Question 2: Are the declarations for b and c below correct, or do they need to be in some other format for the C function to understand them as a 2D and 1D array (respectively)?

我的尝试:

myfile.pxd

cdef extern from "myfile.h":
    int myfunc(int p, int q, const double **a, double **b, double *c)

mytest.pyx

cimport cython
cimport myfile
import numpy as np
cimport numpy as np

p = 3
q = 4
cdef:
    double** a = np.random.random([p,q])
    double** b
    double* c

myfile.myfunc(p, q, a, b, c)

然后在iPython中运行

Then in iPython I run

import pyximport; pyximport.install()
import mytest

定义为a的行向我显示错误消息Cannot convert Python object to 'double **'.我没有收到有关b或c的任何错误消息，但是由于我目前无法运行C函数，因此我不确定b和c的声明是否正确编写(也就是说，这将使C函数分别输出2D和1D数组.)

The line with the definition of a gives me the error message Cannot convert Python object to 'double **'. I don't get any error messages regarding b or c, but since I'm unable to run the C function at this time, I'm not sure the declarations of b and c are written correctly (that is, in a way that will enable the C function to output a 2D and a 1D array, respectively).
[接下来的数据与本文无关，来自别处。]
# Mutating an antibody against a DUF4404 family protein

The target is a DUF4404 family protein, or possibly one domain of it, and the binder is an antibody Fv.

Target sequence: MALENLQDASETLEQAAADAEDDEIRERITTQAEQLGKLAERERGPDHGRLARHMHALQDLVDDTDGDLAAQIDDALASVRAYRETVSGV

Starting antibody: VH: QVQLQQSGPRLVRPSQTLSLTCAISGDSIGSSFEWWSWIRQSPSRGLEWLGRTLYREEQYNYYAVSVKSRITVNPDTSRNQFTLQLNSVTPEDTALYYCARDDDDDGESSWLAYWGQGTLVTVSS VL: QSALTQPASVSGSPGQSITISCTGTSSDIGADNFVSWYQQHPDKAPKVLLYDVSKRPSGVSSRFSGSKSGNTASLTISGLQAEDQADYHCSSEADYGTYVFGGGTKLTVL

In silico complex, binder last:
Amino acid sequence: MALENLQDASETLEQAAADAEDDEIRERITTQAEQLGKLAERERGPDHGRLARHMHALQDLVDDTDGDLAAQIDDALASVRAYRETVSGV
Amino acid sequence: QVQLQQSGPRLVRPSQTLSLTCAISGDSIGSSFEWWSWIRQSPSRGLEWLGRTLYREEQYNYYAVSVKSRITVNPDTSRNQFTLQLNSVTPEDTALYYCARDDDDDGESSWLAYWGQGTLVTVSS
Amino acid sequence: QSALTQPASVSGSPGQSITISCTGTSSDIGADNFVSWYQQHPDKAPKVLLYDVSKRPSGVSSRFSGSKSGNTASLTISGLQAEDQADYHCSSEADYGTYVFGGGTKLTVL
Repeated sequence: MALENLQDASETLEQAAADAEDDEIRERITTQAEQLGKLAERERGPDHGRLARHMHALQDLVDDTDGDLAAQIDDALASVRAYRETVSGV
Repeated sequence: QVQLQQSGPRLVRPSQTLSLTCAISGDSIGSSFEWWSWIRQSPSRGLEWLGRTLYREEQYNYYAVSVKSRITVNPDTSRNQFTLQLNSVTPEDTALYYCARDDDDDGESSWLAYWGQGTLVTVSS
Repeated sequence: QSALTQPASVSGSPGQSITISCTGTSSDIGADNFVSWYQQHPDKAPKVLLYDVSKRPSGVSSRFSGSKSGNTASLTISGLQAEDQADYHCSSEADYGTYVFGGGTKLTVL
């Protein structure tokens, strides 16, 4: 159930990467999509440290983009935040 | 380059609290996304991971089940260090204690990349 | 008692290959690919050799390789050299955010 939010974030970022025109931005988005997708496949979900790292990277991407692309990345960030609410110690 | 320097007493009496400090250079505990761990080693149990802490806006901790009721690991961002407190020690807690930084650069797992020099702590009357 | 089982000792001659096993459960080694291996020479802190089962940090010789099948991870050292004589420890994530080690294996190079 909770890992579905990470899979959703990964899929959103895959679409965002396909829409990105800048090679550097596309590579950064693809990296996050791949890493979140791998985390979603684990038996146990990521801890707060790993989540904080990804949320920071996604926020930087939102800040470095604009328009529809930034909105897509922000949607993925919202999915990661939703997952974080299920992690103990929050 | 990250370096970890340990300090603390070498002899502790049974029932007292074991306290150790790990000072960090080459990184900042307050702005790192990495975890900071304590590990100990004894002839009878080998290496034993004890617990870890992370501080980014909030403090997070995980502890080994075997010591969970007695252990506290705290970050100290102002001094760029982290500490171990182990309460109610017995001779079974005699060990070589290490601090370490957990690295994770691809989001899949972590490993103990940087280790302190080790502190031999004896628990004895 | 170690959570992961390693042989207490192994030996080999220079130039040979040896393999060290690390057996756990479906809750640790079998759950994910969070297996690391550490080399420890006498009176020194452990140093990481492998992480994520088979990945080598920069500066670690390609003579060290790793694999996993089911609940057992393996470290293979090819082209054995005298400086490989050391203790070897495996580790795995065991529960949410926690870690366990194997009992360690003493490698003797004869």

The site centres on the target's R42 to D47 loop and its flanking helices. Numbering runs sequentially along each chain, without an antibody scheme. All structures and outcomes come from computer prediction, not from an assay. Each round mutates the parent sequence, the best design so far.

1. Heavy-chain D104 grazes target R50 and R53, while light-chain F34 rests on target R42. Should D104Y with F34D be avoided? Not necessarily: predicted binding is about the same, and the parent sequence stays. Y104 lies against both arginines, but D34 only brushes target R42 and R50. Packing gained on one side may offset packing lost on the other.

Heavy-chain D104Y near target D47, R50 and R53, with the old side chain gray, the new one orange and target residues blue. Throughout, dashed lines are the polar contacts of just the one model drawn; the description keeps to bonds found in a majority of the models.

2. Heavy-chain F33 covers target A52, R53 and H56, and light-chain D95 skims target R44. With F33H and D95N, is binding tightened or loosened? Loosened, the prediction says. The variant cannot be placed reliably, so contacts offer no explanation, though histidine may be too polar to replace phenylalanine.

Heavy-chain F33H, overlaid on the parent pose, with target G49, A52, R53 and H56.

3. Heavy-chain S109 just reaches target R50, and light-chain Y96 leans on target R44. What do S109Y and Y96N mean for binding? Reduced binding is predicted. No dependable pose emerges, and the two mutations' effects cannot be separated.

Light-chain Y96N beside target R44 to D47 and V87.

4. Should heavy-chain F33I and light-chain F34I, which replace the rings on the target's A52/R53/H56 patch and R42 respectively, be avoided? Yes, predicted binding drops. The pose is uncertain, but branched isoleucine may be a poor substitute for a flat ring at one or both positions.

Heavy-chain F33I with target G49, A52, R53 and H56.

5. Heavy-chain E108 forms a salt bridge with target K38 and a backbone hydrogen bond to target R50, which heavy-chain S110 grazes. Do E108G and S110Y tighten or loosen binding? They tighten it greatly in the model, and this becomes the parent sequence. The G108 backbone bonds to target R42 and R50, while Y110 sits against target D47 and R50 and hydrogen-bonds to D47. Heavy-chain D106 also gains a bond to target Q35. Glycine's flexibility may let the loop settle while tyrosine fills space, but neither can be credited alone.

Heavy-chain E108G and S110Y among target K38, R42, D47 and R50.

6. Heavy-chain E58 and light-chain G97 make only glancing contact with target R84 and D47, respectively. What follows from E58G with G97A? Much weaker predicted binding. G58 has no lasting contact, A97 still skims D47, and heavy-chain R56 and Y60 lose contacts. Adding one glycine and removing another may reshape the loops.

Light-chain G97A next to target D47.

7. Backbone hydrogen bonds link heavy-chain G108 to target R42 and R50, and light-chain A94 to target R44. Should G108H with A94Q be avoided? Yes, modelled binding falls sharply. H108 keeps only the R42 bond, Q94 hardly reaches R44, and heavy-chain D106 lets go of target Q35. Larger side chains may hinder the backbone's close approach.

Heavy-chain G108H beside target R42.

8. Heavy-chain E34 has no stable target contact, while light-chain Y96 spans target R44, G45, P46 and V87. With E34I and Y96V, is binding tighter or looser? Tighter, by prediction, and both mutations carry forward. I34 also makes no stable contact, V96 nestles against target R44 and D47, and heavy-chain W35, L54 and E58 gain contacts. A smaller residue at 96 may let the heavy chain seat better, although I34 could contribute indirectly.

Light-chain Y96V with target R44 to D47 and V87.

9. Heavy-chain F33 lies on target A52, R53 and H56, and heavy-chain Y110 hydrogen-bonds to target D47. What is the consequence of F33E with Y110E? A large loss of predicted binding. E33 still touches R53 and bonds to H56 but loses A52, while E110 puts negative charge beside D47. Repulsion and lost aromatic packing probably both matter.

其他尝试:我也尝试按照解决方案此处进行操作，但这没有我不能使用myfunc声明中的双星号类型的数组.解决方案此处不适用于我的任务，因为我无法更改myfunc的声明.

Other attempts: I've also tried following the solution here, but this doesn't work with the double-asterisk type of arrays I have in the myfunc declaration. The solution here does not apply to my task because I can't change the declaration of myfunc.

推荐答案

在cython中创建一个辅助数组

要从numpy数组中获取double**，可以在* .pyx文件中创建指针的帮助器数组.此外，您必须确保numpy数组具有正确的内存布局. (这可能涉及创建副本)
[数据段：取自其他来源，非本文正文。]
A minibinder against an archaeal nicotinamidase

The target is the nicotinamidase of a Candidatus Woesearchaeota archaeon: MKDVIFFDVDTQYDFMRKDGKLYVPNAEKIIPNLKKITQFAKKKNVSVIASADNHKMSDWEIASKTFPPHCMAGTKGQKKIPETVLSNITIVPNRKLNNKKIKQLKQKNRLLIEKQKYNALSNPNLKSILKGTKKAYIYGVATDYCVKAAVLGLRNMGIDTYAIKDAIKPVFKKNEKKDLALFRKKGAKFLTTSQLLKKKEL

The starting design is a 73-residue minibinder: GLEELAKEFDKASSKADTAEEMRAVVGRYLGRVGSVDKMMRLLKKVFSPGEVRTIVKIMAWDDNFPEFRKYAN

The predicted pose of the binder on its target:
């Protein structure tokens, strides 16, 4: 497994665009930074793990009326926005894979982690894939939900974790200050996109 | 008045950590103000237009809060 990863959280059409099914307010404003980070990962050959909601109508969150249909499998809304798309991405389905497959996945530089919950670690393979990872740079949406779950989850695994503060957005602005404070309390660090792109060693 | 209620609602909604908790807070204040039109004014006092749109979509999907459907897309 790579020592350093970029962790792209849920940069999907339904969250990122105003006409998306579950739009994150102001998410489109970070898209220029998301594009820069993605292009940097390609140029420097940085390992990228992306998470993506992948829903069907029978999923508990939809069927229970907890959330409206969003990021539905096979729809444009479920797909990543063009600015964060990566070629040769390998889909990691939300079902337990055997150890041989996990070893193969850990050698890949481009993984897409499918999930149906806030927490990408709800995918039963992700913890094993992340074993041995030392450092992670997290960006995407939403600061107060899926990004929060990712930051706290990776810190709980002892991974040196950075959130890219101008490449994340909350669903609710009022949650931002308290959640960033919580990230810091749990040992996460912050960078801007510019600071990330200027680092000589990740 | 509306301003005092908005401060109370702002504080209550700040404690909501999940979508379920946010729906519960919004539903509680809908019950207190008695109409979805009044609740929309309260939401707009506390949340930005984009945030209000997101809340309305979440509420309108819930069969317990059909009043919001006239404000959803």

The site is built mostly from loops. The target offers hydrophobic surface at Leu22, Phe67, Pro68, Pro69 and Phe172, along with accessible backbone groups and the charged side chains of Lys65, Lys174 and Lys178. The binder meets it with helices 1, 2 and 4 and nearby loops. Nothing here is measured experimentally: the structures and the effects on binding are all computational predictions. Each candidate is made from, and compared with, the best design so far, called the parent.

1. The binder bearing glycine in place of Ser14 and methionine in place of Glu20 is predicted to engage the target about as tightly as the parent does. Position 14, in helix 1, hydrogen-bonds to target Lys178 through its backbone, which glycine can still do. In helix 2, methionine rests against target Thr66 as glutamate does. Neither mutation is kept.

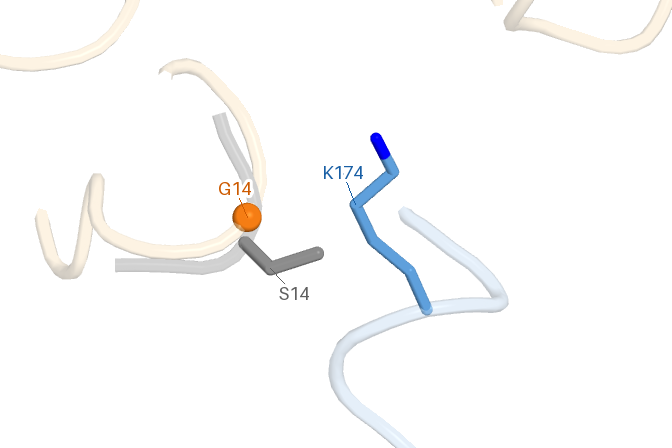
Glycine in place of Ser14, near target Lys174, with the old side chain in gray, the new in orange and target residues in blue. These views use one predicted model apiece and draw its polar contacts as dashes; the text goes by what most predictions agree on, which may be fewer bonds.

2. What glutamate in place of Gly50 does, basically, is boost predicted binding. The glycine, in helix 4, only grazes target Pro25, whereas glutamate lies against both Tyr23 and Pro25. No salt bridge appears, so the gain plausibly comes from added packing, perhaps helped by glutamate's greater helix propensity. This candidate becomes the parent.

Create a helper array in cython

To get a double** from a numpy array, you can create a helper-array of pointers in your *.pyx file. Further more, you have to make sure that the numpy array has the correct memory layout. (It might involve creating a copy)

如果您的C函数期望fortran顺序(一个列表中的所有x坐标，另一列表中的所有y坐标，第三列表中的所有z坐标，如果您的数组a对应于3D空间中的点列表)

If your C-function expects fortran order (all x-coordinates in one list, all y coordinates in another list, all z-coordinates in a third list, if your array a corresponds to a list of points in 3D space)

N,M = a.shape
# Make sure the array a has the correct memory layout (here F-order)
cdef np.ndarray[double, ndim=2, mode="fortran"] a_cython =
                         np.asarray(a, dtype = float, order="F")
#Create our helper array
cdef double** point_to_a = <double **>malloc(M * sizeof(double*))
if not point_to_a: raise MemoryError
try:
    #Fillup the array with pointers
    for i in range(M): 
        point_to_a[i] = &a_cython[0, i]
    # Call the C function that expects a double**
    myfunc(... &point_to_a[0], ...)
finally:
    free(point_to_a)

C订单

如果您的C函数期望C阶([x1，y1，z1]是第一个列表，[x2，y2，z2]是第二个3D点列表):

C-order

If your C-function expects C-order ([x1,y1,z1] is the first list, [x2,y2,z2] the second list for a list of 3D points):

N,M = a.shape
# Make sure the array a has the correct memory layout (here C-order)
cdef np.ndarray[double, ndim=2, mode="c"] a_cython =
                         np.asarray(a, dtype = float, order="C")
#Create our helper array
cdef double** point_to_a = <double **>malloc(N * sizeof(double*))
if not point_to_a: raise MemoryError
try:
    for i in range(N): 
        point_to_a[i] = &a_cython[i, 0]
    # Call the C function that expects a double**
    myfunc(... &point_to_a[0], ...)
finally:
    free(point_to_a)

这篇关于将Cython中的numpy数组传递给需要动态分配数组的C函数的文章就介绍到这了，希望我们推荐的答案对大家有所帮助，也希望大家多多支持IT屋！